I numeri sono impietosi: più della metà dei comuni italiani (57,3%) ha perdite idriche totali in distribuzione uguali o superiori al 35% dei volumi immessi in rete. Perdite ingenti, pari ad almeno il 55%, interessano il 25,5% dei comuni. In meno di un comune su quattro (23,8%) le perdite sono inferiori al 25%. È quanto emerge da un report Istat sui numeri del sistema idrico italiano.
Tutto ciò avviene in un paese come l’Italia, il cui popolo ha votato ‘sì’ al Referendum del 2011, promosso dal Forum dei Movimenti italiani, per la gestione pubblica dell’acqua: ma ad oggi nulla è accaduto e l’acqua continua a essere un bene pubblico sul ‘mercato’.

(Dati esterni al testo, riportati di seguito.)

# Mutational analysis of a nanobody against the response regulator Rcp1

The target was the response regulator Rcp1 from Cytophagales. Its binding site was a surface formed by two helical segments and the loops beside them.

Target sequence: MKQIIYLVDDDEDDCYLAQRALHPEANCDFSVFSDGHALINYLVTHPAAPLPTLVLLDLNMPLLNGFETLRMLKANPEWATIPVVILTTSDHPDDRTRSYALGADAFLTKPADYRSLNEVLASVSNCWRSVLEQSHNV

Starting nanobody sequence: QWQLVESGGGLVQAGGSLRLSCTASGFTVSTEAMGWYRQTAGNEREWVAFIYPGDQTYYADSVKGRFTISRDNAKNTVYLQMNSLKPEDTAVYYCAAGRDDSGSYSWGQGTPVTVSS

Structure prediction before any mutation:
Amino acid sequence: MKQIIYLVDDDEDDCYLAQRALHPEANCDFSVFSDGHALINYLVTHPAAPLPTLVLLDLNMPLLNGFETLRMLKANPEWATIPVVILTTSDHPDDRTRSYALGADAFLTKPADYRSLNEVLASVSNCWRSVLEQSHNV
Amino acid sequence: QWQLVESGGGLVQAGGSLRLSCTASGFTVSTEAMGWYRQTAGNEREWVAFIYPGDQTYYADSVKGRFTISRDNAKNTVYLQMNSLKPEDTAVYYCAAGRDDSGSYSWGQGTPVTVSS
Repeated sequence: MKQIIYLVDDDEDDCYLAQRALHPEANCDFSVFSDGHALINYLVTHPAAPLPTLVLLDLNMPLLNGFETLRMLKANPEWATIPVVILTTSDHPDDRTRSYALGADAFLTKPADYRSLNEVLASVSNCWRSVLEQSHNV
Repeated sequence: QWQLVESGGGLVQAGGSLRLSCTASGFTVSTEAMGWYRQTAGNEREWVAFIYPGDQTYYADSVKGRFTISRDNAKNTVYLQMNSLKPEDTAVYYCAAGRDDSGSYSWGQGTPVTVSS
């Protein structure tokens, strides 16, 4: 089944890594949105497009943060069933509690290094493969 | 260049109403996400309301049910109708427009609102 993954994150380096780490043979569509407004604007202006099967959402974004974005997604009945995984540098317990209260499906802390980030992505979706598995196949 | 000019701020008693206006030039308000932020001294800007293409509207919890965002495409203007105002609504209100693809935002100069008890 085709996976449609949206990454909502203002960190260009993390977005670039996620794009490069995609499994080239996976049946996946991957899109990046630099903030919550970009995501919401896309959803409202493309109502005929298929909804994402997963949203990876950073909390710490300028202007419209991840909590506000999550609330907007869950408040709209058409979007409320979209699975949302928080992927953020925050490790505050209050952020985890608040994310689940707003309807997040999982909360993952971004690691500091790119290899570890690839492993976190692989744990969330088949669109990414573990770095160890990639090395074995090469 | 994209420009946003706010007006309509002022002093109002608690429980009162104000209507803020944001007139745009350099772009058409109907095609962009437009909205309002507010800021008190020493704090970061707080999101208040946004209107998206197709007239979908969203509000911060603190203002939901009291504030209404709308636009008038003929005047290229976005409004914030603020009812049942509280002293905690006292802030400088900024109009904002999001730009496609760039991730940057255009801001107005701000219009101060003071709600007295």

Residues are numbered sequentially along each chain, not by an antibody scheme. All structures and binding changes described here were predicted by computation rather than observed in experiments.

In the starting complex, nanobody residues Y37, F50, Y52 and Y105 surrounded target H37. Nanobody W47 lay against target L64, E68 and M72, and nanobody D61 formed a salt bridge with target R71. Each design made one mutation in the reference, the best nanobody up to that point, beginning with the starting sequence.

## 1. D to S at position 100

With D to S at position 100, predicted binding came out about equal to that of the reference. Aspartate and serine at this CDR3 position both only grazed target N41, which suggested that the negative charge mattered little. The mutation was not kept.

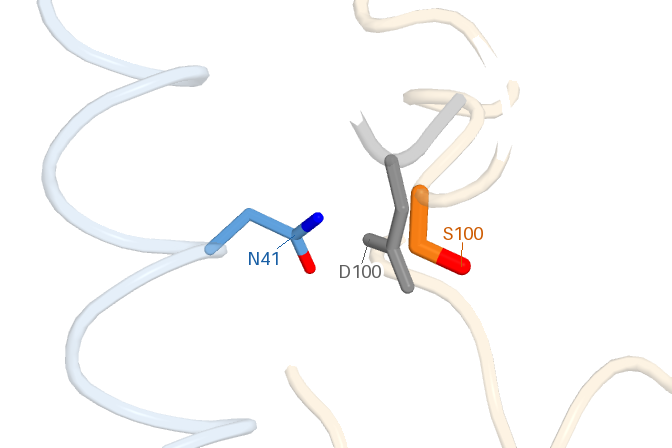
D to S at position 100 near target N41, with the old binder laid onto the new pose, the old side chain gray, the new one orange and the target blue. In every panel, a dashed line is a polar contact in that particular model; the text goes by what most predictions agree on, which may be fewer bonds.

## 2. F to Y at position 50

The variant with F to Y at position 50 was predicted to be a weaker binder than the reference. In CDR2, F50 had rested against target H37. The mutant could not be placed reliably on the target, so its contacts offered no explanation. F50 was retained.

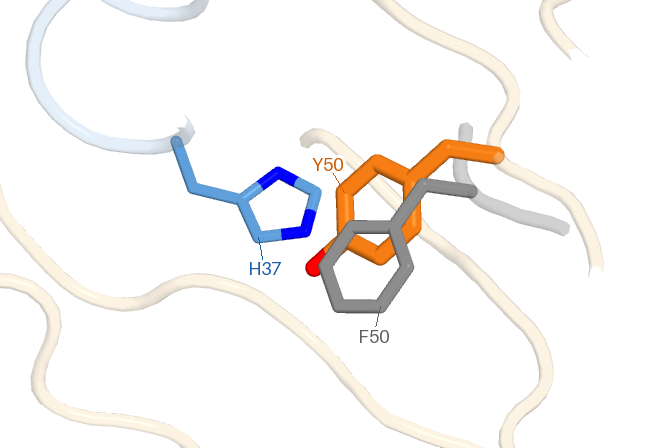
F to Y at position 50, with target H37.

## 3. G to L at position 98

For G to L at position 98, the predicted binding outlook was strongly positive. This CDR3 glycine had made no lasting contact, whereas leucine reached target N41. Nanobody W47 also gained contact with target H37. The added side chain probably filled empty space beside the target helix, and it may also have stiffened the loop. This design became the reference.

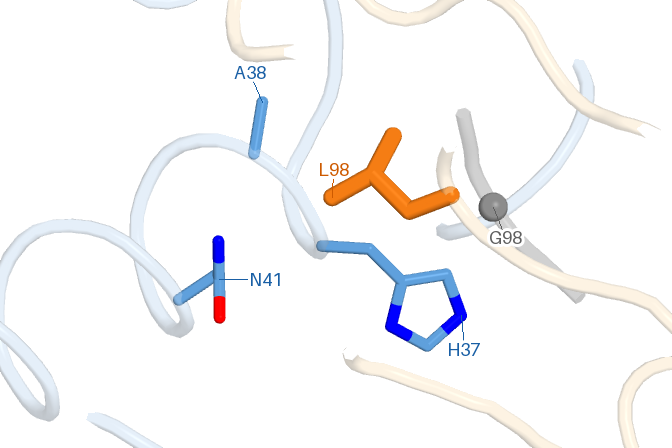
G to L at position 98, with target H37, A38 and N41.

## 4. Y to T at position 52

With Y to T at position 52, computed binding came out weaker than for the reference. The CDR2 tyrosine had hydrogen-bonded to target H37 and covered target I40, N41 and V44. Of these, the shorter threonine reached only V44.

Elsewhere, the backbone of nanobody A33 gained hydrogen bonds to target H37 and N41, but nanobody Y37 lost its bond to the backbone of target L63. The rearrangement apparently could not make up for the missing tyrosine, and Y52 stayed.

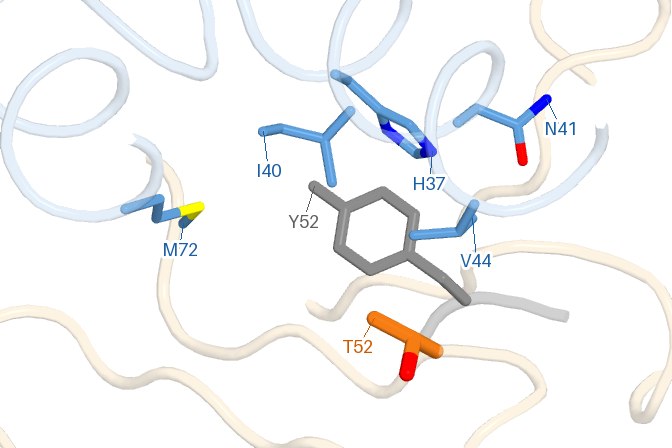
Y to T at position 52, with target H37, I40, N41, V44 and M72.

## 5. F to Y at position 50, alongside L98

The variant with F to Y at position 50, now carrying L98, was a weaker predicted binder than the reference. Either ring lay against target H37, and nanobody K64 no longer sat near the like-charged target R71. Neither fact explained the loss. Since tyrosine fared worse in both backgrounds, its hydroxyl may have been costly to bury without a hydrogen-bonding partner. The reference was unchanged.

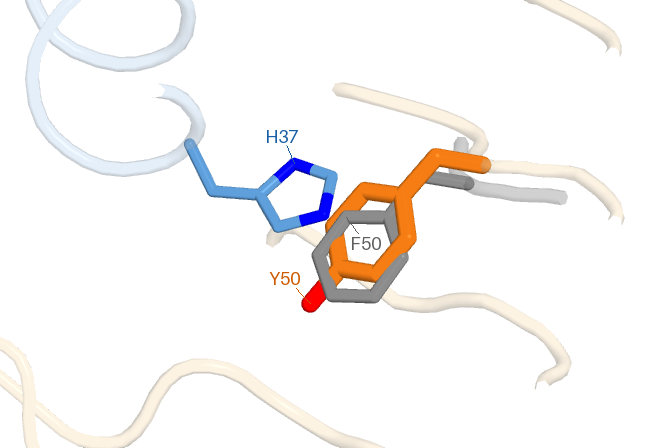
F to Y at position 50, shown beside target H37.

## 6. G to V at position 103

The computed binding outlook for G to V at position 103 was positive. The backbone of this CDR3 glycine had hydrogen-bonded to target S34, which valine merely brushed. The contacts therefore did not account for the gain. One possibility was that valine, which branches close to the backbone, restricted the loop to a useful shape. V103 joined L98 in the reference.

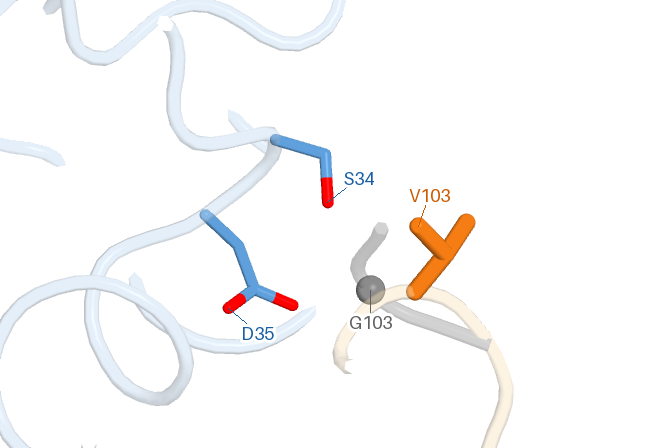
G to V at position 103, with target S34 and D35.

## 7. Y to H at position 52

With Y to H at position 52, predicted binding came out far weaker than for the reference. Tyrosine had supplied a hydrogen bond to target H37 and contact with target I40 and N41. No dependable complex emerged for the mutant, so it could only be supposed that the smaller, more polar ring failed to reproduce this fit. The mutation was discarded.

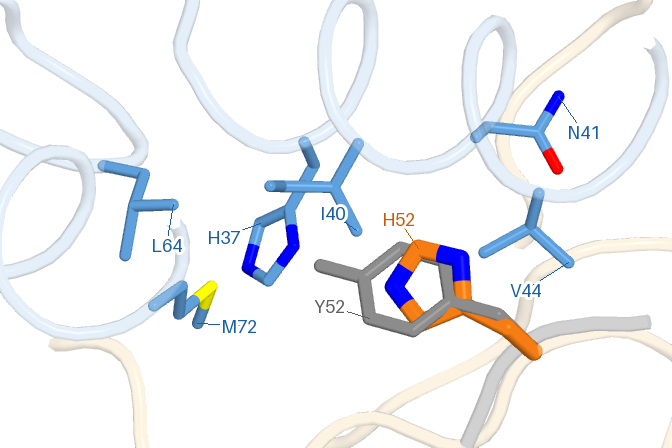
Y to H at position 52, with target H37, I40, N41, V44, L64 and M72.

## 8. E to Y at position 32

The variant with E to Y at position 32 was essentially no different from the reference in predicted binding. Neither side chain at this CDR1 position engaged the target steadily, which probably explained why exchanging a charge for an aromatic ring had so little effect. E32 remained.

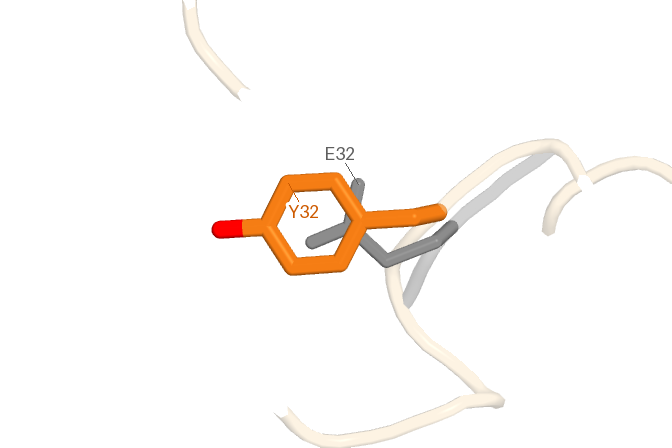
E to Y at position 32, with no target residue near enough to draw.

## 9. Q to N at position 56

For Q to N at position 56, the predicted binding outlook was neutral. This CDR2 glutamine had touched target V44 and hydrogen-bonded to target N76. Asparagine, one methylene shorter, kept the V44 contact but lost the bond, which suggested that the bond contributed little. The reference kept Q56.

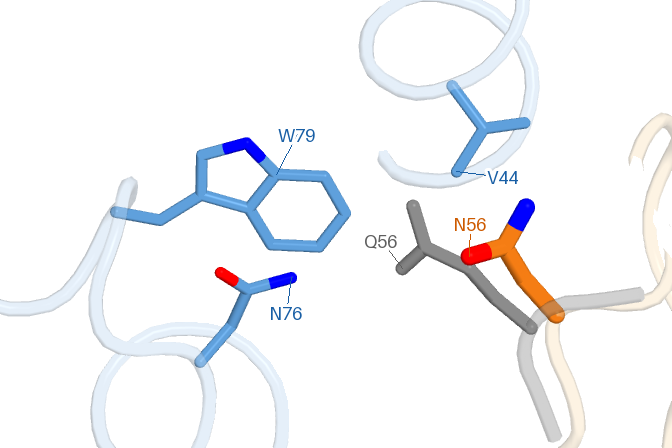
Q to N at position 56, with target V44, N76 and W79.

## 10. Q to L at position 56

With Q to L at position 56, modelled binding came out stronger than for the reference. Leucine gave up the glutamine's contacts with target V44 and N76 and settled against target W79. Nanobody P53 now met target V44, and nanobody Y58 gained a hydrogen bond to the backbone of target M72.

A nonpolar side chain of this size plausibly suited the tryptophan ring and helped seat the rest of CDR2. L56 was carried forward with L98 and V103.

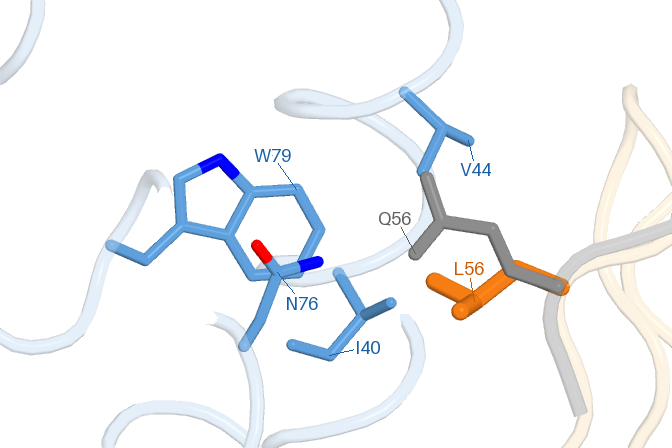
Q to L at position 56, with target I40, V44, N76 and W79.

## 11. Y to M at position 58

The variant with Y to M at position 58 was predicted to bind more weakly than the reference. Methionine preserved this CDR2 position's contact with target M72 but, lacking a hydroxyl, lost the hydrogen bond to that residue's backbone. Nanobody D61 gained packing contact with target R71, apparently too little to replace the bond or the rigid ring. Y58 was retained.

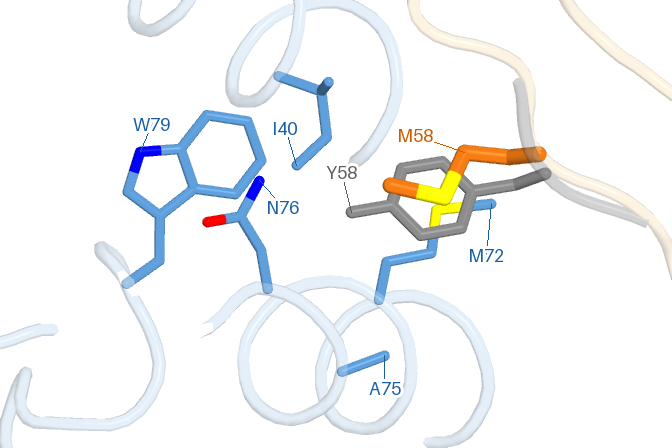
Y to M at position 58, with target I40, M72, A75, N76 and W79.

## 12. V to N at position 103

Perché i governi in Italia si dicono spesso pronti a investire miliardi in alcune Grandi Opere (come la Lione-Torino o il Ponte di Messina) e non in un bene così fondamentale come l’acqua? Perché non investire nei 300 mila km di rete idrica in parte fatiscente? Non sarebbe anche questa una Grande Opera?
Peraltro – secondo un’indagine condotta dal Codacons negli anni scorsi - la bolletta dell’acqua costava nel 2020 in media il 60% in più rispetto a 10 anni prima, a causa soprattutto delle tante falle della rete e del fenomeno della dispersione idrica che raggiunge in media il 42% del prelievo totale (la media Ue è pari al 15%).